■ Task to carry out: Verbatim output of the lines below is required, with the images omitted.

[Opening Information supplied section]

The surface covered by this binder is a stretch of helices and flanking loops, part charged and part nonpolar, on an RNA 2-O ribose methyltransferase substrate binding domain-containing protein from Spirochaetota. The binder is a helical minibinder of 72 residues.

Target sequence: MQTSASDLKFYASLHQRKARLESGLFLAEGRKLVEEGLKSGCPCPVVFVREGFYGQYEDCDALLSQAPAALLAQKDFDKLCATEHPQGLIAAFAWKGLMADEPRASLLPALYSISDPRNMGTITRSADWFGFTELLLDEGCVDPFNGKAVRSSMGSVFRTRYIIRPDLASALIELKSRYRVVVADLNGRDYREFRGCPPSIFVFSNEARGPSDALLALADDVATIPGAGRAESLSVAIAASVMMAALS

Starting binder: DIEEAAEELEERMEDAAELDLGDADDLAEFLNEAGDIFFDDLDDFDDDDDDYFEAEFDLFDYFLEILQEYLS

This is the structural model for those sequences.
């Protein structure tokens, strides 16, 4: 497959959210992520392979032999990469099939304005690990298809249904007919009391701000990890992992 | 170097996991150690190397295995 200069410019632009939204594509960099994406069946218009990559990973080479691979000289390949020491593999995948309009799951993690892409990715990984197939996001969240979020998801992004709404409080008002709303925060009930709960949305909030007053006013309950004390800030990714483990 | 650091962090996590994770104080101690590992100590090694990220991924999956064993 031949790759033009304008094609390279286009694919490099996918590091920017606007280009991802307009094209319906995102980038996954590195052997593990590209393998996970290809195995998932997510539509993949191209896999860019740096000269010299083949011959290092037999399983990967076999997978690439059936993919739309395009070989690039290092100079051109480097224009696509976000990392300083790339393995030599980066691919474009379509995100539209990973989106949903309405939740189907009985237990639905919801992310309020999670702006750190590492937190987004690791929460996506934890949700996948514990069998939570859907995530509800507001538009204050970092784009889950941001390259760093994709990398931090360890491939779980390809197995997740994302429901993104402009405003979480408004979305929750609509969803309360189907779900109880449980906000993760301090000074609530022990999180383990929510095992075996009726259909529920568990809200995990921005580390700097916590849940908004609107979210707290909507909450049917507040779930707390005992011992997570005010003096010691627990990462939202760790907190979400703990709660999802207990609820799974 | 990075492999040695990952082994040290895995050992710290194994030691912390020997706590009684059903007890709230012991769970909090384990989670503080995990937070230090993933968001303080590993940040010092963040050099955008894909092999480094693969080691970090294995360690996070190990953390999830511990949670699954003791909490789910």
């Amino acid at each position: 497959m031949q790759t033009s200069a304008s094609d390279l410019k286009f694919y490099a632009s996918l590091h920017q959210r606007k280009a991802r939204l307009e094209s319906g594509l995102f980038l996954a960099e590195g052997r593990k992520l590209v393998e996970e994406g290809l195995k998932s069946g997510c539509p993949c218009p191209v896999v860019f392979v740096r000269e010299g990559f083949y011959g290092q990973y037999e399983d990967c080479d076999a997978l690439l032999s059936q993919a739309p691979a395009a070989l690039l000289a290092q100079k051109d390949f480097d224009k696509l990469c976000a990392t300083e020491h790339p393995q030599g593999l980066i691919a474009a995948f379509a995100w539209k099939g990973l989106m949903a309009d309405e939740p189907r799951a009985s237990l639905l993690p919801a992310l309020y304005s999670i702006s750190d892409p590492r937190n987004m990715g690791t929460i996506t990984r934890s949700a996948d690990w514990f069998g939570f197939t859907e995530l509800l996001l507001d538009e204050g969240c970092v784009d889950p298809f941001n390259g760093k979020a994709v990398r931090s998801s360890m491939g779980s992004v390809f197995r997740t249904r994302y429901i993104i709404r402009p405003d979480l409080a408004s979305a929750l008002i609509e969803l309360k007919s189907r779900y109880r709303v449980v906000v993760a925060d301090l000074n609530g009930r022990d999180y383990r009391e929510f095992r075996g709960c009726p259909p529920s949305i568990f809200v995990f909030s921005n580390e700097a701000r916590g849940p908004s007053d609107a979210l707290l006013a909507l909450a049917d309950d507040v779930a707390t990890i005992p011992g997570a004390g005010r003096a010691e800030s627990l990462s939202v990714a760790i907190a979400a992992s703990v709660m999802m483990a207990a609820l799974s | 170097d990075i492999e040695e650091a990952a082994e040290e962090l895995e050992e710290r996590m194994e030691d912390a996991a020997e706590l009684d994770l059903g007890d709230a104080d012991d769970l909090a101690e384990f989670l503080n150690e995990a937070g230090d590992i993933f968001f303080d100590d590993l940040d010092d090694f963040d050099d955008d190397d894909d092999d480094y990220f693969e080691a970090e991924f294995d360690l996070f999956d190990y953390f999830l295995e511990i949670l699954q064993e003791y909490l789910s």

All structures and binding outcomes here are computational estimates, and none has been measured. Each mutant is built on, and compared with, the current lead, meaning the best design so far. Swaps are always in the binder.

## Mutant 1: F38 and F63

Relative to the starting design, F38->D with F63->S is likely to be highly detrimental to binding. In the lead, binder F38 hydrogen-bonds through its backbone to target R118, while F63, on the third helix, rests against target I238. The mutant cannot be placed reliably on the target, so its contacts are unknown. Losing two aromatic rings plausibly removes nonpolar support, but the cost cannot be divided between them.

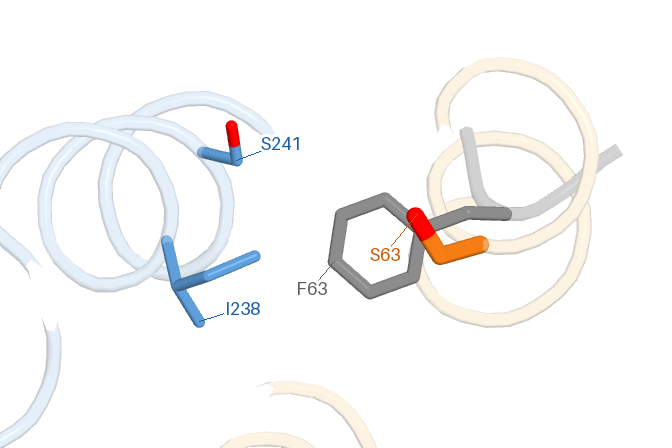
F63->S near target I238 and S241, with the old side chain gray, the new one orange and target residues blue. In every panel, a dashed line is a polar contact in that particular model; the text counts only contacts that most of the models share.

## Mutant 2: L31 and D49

[Closing Information supplied section]

■ Response to the task:
The surface covered by this binder is a stretch of helices and flanking loops, part charged and part nonpolar, on an RNA 2-O ribose methyltransferase substrate binding domain-containing protein from Spirochaetota. The binder is a helical minibinder of 72 residues.

Target sequence: MQTSASDLKFYASLHQRKARLESGLFLAEGRKLVEEGLKSGCPCPVVFVREGFYGQYEDCDALLSQAPAALLAQKDFDKLCATEHPQGLIAAFAWKGLMADEPRASLLPALYSISDPRNMGTITRSADWFGFTELLLDEGCVDPFNGKAVRSSMGSVFRTRYIIRPDLASALIELKSRYRVVVADLNGRDYREFRGCPPSIFVFSNEARGPSDALLALADDVATIPGAGRAESLSVAIAASVMMAALS

Starting binder: DIEEAAEELEERMEDAAELDLGDADDLAEFLNEAGDIFFDDLDDFDDDDDDYFEAEFDLFDYFLEILQEYLS

This is the structural model for those sequences.
């Protein structure tokens, strides 16, 4: 497959959210992520392979032999990469099939304005690990298809249904007919009391701000990890992992 | 170097996991150690190397295995 200069410019632009939204594509960099994406069946218009990559990973080479691979000289390949020491593999995948309009799951993690892409990715990984197939996001969240979020998801992004709404409080008002709303925060009930709960949305909030007053006013309950004390800030990714483990 | 650091962090996590994770104080101690590992100590090694990220991924999956064993 031949790759033009304008094609390279286009694919490099996918590091920017606007280009991802307009094209319906995102980038996954590195052997593990590209393998996970290809195995998932997510539509993949191209896999860019740096000269010299083949011959290092037999399983990967076999997978690439059936993919739309395009070989690039290092100079051109480097224009696509976000990392300083790339393995030599980066691919474009379509995100539209990973989106949903309405939740189907009985237990639905919801992310309020999670702006750190590492937190987004690791929460996506934890949700996948514990069998939570859907995530509800507001538009204050970092784009889950941001390259760093994709990398931090360890491939779980390809197995997740994302429901993104402009405003979480408004979305929750609509969803309360189907779900109880449980906000993760301090000074609530022990999180383990929510095992075996009726259909529920568990809200995990921005580390700097916590849940908004609107979210707290909507909450049917507040779930707390005992011992997570005010003096010691627990990462939202760790907190979400703990709660999802207990609820799974 | 990075492999040695990952082994040290895995050992710290194994030691912390020997706590009684059903007890709230012991769970909090384990989670503080995990937070230090993933968001303080590993940040010092963040050099955008894909092999480094693969080691970090294995360690996070190990953390999830511990949670699954003791909490789910």
């Amino acid at each position: 497959m031949q790759t033009s200069a304008s094609d390279l410019k286009f694919y490099a632009s996918l590091h920017q959210r606007k280009a991802r939204l307009e094209s319906g594509l995102f980038l996954a960099e590195g052997r593990k992520l590209v393998e996970e994406g290809l195995k998932s069946g997510c539509p993949c218009p191209v896999v860019f392979v740096r000269e010299g990559f083949y011959g290092q990973y037999e399983d990967c080479d076999a997978l690439l032999s059936q993919a739309p691979a395009a070989l690039l000289a290092q100079k051109d390949f480097d224009k696509l990469c976000a990392t300083e020491h790339p393995q030599g593999l980066i691919a474009a995948f379509a995100w539209k099939g990973l989106m949903a309009d309405e939740p189907r799951a009985s237990l639905l993690p919801a992310l309020y304005s999670i702006s750190d892409p590492r937190n987004m990715g690791t929460i996506t990984r934890s949700a996948d690990w514990f069998g939570f197939t859907e995530l509800l996001l507001d538009e204050g969240c970092v784009d889950p298809f941001n390259g760093k979020a994709v990398r931090s998801s360890m491939g779980s992004v390809f197995r997740t249904r994302y429901i993104i709404r402009p405003d979480l409080a408004s979305a929750l008002i609509e969803l309360k007919s189907r779900y109880r709303v449980v906000v993760a925060d301090l000074n609530g009930r022990d999180y383990r009391e929510f095992r075996g709960c009726p259909p529920s949305i568990f809200v995990f909030s921005n580390e700097a701000r916590g849940p908004s007053d609107a979210l707290l006013a909507l909450a049917d309950d507040v779930a707390t990890i005992p011992g997570a004390g005010r003096a010691e800030s627990l990462s939202v990714a760790i907190a979400a992992s703990v709660m999802m483990a207990a609820l799974s | 170097d990075i492999e040695e650091a990952a082994e040290e962090l895995e050992e710290r996590m194994e030691d912390a996991a020997e706590l009684d994770l059903g007890d709230a104080d012991d769970l909090a101690e384990f989670l503080n150690e995990a937070g230090d590992i993933f968001f303080d100590d590993l940040d010092d090694f963040d050099d955008d190397d894909d092999d480094y990220f693969e080691a970090e991924f294995d360690l996070f999956d190990y953390f999830l295995e511990i949670l699954q064993e003791y909490l789910s």

All structures and binding outcomes here are computational estimates, and none has been measured. Each mutant is built on, and compared with, the current lead, meaning the best design so far. Swaps are always in the binder.

## Mutant 1: F38 and F63

Relative to the starting design, F38->D with F63->S is likely to be highly detrimental to binding. In the lead, binder F38 hydrogen-bonds through its backbone to target R118, while F63, on the third helix, rests against target I238. The mutant cannot be placed reliably on the target, so its contacts are unknown. Losing two aromatic rings plausibly removes nonpolar support, but the cost cannot be divided between them.

F63->S near target I238 and S241, with the old side chain gray, the new one orange and target residues blue. In every panel, a dashed line is a polar contact in that particular model; the text counts only contacts that most of the models share.

## Mutant 2: L31 and D49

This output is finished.